The US, which has no formal relations with Taiwan, had long been the biggest importer of Taiwanese steel. But amid the trade war and growing friction between Beijing and Taipei, mainland China surpassed the US in July to become the bigger buyer of Taiwan’s steel products as the US bought less, Taiwanese media reported.
Last year, Taiwan supplied 3.2 per cent of America’s steel imports, while mainland China supplied 2.9 per cent.
Chen said negotiation was the way to resolve the friction at a time of uncertainty in global trade relations.
He called the lack of channels for Taiwan-US discussions lamentable, saying they were needed to manage tensions.
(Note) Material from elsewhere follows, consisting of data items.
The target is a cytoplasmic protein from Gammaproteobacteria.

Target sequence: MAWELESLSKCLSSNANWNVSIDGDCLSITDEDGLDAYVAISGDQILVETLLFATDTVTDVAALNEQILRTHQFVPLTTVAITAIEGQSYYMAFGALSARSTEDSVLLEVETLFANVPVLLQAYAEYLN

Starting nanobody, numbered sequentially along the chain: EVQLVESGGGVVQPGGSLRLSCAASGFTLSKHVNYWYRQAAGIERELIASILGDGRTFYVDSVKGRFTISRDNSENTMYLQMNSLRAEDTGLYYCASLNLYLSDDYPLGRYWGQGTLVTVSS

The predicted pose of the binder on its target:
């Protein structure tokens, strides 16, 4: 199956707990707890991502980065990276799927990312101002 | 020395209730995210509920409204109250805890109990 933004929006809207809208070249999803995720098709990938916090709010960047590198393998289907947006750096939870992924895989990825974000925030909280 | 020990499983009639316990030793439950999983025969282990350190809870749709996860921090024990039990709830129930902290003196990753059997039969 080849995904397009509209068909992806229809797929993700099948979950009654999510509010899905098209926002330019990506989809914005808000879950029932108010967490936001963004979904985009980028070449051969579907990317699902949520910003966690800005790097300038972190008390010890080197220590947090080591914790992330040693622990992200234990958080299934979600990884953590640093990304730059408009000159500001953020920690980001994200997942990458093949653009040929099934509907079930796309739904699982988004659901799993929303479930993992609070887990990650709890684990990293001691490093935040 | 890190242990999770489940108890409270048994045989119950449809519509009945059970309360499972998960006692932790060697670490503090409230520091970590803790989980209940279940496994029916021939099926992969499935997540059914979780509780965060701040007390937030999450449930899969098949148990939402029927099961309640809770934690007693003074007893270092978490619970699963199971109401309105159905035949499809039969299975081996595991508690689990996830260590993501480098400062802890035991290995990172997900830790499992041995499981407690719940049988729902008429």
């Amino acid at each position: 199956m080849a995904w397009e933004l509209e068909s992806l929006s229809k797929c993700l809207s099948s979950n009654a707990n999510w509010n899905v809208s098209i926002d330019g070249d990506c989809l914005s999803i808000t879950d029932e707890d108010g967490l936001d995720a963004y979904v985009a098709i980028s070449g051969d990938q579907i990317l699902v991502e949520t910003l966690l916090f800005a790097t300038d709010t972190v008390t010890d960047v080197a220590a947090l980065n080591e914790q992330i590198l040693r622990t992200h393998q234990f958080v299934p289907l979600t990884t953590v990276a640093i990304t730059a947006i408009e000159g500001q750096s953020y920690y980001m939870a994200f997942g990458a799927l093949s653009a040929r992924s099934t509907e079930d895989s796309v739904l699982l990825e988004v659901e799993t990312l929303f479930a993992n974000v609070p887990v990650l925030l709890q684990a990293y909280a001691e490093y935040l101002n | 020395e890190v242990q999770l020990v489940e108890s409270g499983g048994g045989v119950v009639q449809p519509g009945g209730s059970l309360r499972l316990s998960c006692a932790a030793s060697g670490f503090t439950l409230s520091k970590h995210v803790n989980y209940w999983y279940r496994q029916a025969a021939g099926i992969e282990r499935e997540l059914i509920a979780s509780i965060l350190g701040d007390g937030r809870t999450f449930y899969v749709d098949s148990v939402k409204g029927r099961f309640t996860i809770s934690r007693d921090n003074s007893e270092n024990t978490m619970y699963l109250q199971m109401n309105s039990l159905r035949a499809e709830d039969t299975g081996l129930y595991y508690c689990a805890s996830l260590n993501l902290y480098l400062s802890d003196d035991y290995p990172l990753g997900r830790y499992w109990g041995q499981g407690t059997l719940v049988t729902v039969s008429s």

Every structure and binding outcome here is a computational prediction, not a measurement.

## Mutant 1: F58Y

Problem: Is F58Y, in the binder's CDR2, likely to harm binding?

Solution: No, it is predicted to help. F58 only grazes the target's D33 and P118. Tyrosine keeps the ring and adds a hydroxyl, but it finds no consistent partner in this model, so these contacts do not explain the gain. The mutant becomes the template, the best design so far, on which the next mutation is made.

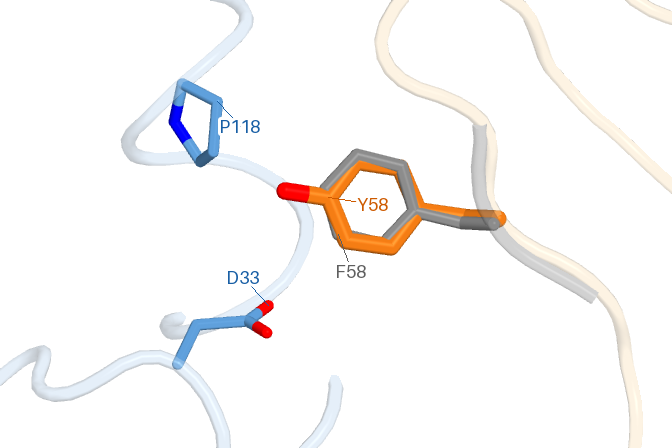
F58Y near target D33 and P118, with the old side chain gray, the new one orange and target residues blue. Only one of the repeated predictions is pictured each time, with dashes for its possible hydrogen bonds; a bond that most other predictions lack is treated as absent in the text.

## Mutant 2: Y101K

Keeping the lines of communication open allowed the US to update trade deals or understandings with South Korea and the European Union amid Trump’s tough trade action, he said.
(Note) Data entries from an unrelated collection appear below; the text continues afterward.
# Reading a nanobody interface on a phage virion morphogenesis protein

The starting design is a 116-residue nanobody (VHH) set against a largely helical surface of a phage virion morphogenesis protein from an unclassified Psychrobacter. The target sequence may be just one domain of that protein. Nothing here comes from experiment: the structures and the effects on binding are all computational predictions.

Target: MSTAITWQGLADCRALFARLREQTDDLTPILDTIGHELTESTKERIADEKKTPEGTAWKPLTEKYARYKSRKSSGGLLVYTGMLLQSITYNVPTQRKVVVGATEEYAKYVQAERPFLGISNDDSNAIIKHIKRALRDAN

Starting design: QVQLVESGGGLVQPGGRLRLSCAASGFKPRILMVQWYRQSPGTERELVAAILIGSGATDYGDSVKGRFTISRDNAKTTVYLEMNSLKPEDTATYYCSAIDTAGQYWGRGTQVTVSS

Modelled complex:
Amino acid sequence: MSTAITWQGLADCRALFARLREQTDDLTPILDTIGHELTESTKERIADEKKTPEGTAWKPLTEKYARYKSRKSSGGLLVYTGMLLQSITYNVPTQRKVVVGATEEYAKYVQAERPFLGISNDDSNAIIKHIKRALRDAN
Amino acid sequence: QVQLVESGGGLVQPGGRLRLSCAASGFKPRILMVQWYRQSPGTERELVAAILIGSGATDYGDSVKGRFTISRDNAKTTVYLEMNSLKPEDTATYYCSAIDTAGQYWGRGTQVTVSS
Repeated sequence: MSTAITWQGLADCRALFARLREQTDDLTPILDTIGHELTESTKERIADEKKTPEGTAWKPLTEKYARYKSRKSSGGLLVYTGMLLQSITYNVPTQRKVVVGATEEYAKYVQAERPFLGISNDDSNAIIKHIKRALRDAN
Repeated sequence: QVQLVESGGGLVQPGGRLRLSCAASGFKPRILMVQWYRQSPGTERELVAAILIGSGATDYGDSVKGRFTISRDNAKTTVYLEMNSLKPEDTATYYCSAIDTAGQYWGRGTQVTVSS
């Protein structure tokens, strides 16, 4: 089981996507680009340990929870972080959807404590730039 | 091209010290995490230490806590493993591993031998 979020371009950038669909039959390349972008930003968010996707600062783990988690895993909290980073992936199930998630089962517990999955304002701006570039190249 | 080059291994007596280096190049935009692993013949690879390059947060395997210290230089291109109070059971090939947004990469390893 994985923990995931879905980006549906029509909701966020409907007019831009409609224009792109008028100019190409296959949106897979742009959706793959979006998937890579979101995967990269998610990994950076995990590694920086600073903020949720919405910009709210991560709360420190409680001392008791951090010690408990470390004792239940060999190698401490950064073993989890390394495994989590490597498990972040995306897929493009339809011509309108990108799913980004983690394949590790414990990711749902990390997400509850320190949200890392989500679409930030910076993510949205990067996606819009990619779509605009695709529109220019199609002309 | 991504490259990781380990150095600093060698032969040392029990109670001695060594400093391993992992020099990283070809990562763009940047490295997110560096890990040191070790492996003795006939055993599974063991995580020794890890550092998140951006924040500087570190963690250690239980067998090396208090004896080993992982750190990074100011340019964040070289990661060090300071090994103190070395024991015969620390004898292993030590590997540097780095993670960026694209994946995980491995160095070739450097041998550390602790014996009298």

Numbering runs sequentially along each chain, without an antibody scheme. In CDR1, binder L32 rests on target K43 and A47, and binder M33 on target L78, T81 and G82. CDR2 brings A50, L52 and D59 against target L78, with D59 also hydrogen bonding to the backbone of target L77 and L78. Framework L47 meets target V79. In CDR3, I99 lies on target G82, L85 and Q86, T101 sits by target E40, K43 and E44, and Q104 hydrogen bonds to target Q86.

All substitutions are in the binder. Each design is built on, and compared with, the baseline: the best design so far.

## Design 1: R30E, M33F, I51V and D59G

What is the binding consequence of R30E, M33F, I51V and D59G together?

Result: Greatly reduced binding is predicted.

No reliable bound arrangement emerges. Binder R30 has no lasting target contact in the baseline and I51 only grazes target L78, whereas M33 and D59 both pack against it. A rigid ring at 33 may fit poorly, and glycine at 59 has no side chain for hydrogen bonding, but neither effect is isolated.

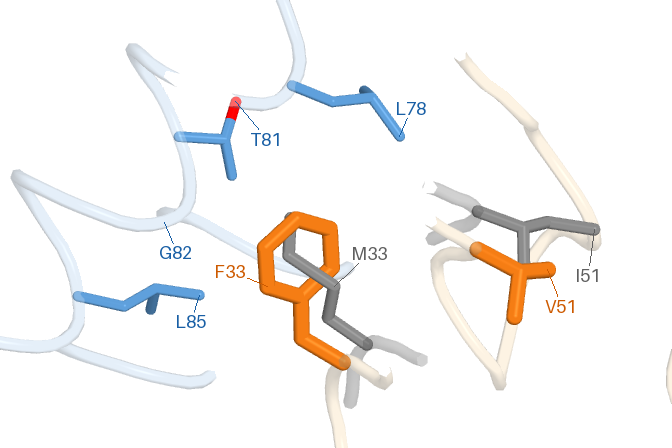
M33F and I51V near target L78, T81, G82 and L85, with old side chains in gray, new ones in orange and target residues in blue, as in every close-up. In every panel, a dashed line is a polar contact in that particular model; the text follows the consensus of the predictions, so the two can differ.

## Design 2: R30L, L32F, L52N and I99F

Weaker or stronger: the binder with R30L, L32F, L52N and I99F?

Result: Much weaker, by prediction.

“With Korea they have updated Korus [the United States-Korea Free Trade Agreement],” Chen said. “With the EU, Jean-Claude Juncker came to town [Washington] to agree to talk with the US administration … It’s evident that high-level economic dialogue is necessary.”
Walter Lohman, director of the Heritage Foundation’s Asian Studies Centre, echoed Chen’s view, saying Taiwan’s lack of a trade deal with the US was attributable “to the fact that they don’t have a regular dialogue”.
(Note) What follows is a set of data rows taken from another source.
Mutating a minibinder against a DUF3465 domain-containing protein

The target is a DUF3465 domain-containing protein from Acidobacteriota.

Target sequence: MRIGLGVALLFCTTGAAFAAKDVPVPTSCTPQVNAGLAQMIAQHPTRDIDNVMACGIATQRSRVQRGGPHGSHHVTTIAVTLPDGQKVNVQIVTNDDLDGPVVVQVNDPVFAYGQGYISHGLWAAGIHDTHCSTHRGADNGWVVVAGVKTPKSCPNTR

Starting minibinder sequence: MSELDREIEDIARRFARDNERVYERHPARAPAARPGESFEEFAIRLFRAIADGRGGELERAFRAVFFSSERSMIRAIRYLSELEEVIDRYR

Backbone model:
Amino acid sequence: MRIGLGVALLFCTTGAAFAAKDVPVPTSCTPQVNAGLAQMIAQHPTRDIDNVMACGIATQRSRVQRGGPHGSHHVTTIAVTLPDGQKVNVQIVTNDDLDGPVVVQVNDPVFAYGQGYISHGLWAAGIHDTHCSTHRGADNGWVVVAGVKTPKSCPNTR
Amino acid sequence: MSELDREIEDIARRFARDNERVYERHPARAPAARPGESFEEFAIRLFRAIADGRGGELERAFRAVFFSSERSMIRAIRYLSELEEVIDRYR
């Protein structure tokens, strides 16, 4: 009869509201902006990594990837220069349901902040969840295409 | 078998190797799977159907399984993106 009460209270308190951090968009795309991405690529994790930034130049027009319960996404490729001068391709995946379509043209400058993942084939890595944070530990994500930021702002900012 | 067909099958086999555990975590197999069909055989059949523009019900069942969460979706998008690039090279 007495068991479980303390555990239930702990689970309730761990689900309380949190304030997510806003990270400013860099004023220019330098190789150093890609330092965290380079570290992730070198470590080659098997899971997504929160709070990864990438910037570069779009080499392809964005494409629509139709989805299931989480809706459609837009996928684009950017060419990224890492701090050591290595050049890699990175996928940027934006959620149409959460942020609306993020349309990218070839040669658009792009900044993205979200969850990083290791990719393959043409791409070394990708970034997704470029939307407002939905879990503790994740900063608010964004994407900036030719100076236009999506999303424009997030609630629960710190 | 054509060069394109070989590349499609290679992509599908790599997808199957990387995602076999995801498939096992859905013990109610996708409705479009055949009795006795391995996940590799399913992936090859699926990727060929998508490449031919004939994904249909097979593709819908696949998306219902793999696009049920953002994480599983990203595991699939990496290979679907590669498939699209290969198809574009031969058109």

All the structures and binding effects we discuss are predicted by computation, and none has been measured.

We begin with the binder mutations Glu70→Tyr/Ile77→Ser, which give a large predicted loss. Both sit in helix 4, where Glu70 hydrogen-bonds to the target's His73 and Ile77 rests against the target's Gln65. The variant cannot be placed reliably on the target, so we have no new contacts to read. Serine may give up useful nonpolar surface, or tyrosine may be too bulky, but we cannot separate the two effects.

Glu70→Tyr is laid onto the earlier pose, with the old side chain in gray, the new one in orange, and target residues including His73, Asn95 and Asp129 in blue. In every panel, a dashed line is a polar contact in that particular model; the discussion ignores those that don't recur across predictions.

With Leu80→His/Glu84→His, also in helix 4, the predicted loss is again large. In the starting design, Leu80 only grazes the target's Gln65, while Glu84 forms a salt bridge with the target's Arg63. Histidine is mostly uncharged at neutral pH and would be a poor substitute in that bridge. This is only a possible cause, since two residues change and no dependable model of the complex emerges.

“The concern of Taiwan is not reaching the appropriate people or level in the administration,” he said.
Officials from each side at the deputy secretary level are to meet regularly under the goods and services trade pact the US signed with Taiwan in 1994 known as TIFA, for the Trade and Investment Framework Agreement. Trade under the pact totalled an estimated US$88 billion in 2014.
No TIFA meeting has taken place since Trump took power. The last one was in October 2016.
TIFA, the only framework of economic dialogue for Taiwan and the US, was suspended last year because all three deputy representatives in the US Trade Representative’s office had not been confirmed by Congress. While those vacancies have been filled this year, Taiwanese officials have suggested that TIFA could still be brushed aside by more pressing issues for Washington, including the trade dispute with Beijing.
Taiwan’s lack of a voice in Trump’s tariff war stands out amid the significance the US administration has increasingly attached to the island, as Washington and Beijing become more confrontational on both strategic and geopolitical fronts.
US Vice-President Mike Pence made America’s stance clear in an October speech in which he said “America will always believe Taiwan’s embrace of democracy shows a better path for all the Chinese people”.
Pence’s remarks sufficiently emboldened Taiwanese President Tsai Ing-wen to cite the speech during an address marking the 107th anniversary of the Republic of China and to declare that Taipei could cope with Beijing’s challenges.
Taiwan could do that by seeking further support from the US, Japan, Europe and other like-minded countries, and by strengthening its strategic significance so that other nations could rally behind it, Tsai said.
In a rare high-profile show of support for Taiwan, the US government in September recalled its top diplomats from three Central American and Caribbean countries that had recently cut diplomatic ties with Taipei in favour of Beijing.
The Trump administration also has approved two arms sales to Taiwan in the past two years, after its predecessors had denied many of Taipei’s requests for new weapons systems and delayed decisions on others over the past 10 years.